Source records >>
..........
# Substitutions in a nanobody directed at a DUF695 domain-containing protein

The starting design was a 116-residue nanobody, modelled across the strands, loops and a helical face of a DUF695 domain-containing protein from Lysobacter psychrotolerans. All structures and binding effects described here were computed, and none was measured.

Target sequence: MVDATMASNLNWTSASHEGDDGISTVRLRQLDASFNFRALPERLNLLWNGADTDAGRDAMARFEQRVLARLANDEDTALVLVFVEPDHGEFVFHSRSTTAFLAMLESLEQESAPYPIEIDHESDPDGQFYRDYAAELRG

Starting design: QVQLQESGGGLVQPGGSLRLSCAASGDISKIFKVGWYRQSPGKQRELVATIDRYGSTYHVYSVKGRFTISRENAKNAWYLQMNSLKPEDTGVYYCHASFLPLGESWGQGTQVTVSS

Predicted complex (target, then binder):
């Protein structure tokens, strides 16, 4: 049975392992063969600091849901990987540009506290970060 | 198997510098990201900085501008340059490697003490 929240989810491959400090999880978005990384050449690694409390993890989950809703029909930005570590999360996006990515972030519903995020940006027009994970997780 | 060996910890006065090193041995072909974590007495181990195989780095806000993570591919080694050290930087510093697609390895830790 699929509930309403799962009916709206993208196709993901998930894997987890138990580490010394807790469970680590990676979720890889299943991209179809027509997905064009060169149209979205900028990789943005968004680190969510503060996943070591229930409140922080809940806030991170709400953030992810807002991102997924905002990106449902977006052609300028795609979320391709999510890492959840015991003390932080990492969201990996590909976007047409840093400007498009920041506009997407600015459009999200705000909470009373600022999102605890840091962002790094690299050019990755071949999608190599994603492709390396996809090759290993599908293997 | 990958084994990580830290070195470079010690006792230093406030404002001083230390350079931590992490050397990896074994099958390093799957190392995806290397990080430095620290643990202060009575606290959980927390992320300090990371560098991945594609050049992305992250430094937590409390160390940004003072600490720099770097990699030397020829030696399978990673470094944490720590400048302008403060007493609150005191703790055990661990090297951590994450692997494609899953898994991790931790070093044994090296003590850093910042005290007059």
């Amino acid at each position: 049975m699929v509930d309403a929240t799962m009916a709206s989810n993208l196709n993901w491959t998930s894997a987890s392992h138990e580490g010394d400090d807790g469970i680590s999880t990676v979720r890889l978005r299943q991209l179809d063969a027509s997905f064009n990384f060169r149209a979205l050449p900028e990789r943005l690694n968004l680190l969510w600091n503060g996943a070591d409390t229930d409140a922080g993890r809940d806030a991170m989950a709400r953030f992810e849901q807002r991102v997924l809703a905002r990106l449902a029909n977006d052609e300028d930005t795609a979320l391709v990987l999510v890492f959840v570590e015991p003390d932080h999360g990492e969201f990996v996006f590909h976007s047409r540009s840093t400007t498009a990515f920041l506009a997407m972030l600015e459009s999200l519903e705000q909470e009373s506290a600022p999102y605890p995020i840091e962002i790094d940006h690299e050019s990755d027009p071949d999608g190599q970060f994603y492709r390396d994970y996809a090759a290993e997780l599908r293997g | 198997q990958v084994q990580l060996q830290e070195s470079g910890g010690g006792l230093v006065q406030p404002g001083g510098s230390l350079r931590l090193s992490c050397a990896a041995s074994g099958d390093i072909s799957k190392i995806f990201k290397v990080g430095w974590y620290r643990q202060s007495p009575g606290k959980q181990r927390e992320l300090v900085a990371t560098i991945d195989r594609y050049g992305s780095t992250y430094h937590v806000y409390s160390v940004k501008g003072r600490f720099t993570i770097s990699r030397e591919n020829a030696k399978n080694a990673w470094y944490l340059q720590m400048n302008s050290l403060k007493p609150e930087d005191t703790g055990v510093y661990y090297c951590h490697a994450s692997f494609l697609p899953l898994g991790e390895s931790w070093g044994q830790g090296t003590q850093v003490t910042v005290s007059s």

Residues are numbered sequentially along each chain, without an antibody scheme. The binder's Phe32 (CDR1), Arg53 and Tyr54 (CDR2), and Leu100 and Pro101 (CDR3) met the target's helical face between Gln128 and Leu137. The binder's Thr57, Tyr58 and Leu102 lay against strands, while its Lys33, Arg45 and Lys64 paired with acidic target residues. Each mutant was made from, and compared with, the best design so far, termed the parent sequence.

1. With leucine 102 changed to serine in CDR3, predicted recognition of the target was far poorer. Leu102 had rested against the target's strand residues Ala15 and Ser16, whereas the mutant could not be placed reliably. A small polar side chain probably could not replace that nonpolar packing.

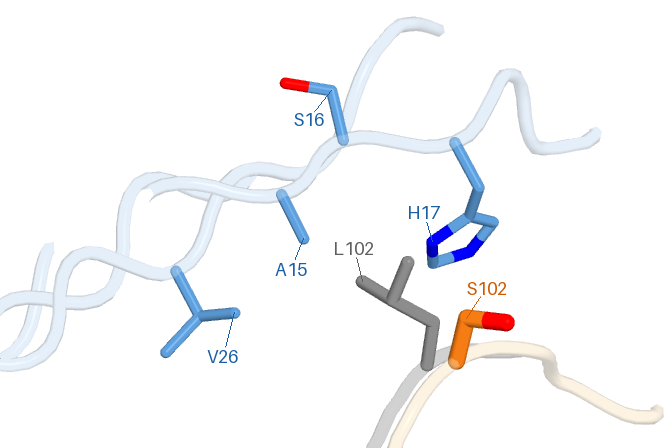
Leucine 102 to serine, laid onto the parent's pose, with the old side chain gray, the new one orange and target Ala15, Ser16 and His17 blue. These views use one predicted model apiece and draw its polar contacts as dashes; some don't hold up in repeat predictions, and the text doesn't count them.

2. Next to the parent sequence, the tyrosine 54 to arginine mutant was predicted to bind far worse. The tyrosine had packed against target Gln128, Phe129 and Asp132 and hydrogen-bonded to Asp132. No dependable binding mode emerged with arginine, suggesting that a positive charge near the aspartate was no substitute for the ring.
..........
Action item >> Where pictures sit among the data above, omit them, and output the rest exactly.

Response to the exercise >>
# Substitutions in a nanobody directed at a DUF695 domain-containing protein

The starting design was a 116-residue nanobody, modelled across the strands, loops and a helical face of a DUF695 domain-containing protein from Lysobacter psychrotolerans. All structures and binding effects described here were computed, and none was measured.

Target sequence: MVDATMASNLNWTSASHEGDDGISTVRLRQLDASFNFRALPERLNLLWNGADTDAGRDAMARFEQRVLARLANDEDTALVLVFVEPDHGEFVFHSRSTTAFLAMLESLEQESAPYPIEIDHESDPDGQFYRDYAAELRG

Starting design: QVQLQESGGGLVQPGGSLRLSCAASGDISKIFKVGWYRQSPGKQRELVATIDRYGSTYHVYSVKGRFTISRENAKNAWYLQMNSLKPEDTGVYYCHASFLPLGESWGQGTQVTVSS

Predicted complex (target, then binder):
């Protein structure tokens, strides 16, 4: 049975392992063969600091849901990987540009506290970060 | 198997510098990201900085501008340059490697003490 929240989810491959400090999880978005990384050449690694409390993890989950809703029909930005570590999360996006990515972030519903995020940006027009994970997780 | 060996910890006065090193041995072909974590007495181990195989780095806000993570591919080694050290930087510093697609390895830790 699929509930309403799962009916709206993208196709993901998930894997987890138990580490010394807790469970680590990676979720890889299943991209179809027509997905064009060169149209979205900028990789943005968004680190969510503060996943070591229930409140922080809940806030991170709400953030992810807002991102997924905002990106449902977006052609300028795609979320391709999510890492959840015991003390932080990492969201990996590909976007047409840093400007498009920041506009997407600015459009999200705000909470009373600022999102605890840091962002790094690299050019990755071949999608190599994603492709390396996809090759290993599908293997 | 990958084994990580830290070195470079010690006792230093406030404002001083230390350079931590992490050397990896074994099958390093799957190392995806290397990080430095620290643990202060009575606290959980927390992320300090990371560098991945594609050049992305992250430094937590409390160390940004003072600490720099770097990699030397020829030696399978990673470094944490720590400048302008403060007493609150005191703790055990661990090297951590994450692997494609899953898994991790931790070093044994090296003590850093910042005290007059």
């Amino acid at each position: 049975m699929v509930d309403a929240t799962m009916a709206s989810n993208l196709n993901w491959t998930s894997a987890s392992h138990e580490g010394d400090d807790g469970i680590s999880t990676v979720r890889l978005r299943q991209l179809d063969a027509s997905f064009n990384f060169r149209a979205l050449p900028e990789r943005l690694n968004l680190l969510w600091n503060g996943a070591d409390t229930d409140a922080g993890r809940d806030a991170m989950a709400r953030f992810e849901q807002r991102v997924l809703a905002r990106l449902a029909n977006d052609e300028d930005t795609a979320l391709v990987l999510v890492f959840v570590e015991p003390d932080h999360g990492e969201f990996v996006f590909h976007s047409r540009s840093t400007t498009a990515f920041l506009a997407m972030l600015e459009s999200l519903e705000q909470e009373s506290a600022p999102y605890p995020i840091e962002i790094d940006h690299e050019s990755d027009p071949d999608g190599q970060f994603y492709r390396d994970y996809a090759a290993e997780l599908r293997g | 198997q990958v084994q990580l060996q830290e070195s470079g910890g010690g006792l230093v006065q406030p404002g001083g510098s230390l350079r931590l090193s992490c050397a990896a041995s074994g099958d390093i072909s799957k190392i995806f990201k290397v990080g430095w974590y620290r643990q202060s007495p009575g606290k959980q181990r927390e992320l300090v900085a990371t560098i991945d195989r594609y050049g992305s780095t992250y430094h937590v806000y409390s160390v940004k501008g003072r600490f720099t993570i770097s990699r030397e591919n020829a030696k399978n080694a990673w470094y944490l340059q720590m400048n302008s050290l403060k007493p609150e930087d005191t703790g055990v510093y661990y090297c951590h490697a994450s692997f494609l697609p899953l898994g991790e390895s931790w070093g044994q830790g090296t003590q850093v003490t910042v005290s007059s």

Residues are numbered sequentially along each chain, without an antibody scheme. The binder's Phe32 (CDR1), Arg53 and Tyr54 (CDR2), and Leu100 and Pro101 (CDR3) met the target's helical face between Gln128 and Leu137. The binder's Thr57, Tyr58 and Leu102 lay against strands, while its Lys33, Arg45 and Lys64 paired with acidic target residues. Each mutant was made from, and compared with, the best design so far, termed the parent sequence.

1. With leucine 102 changed to serine in CDR3, predicted recognition of the target was far poorer. Leu102 had rested against the target's strand residues Ala15 and Ser16, whereas the mutant could not be placed reliably. A small polar side chain probably could not replace that nonpolar packing.

Leucine 102 to serine, laid onto the parent's pose, with the old side chain gray, the new one orange and target Ala15, Ser16 and His17 blue. These views use one predicted model apiece and draw its polar contacts as dashes; some don't hold up in repeat predictions, and the text doesn't count them.

2. Next to the parent sequence, the tyrosine 54 to arginine mutant was predicted to bind far worse. The tyrosine had packed against target Gln128, Phe129 and Asp132 and hydrogen-bonded to Asp132. No dependable binding mode emerged with arginine, suggesting that a positive charge near the aspartate was no substitute for the ring.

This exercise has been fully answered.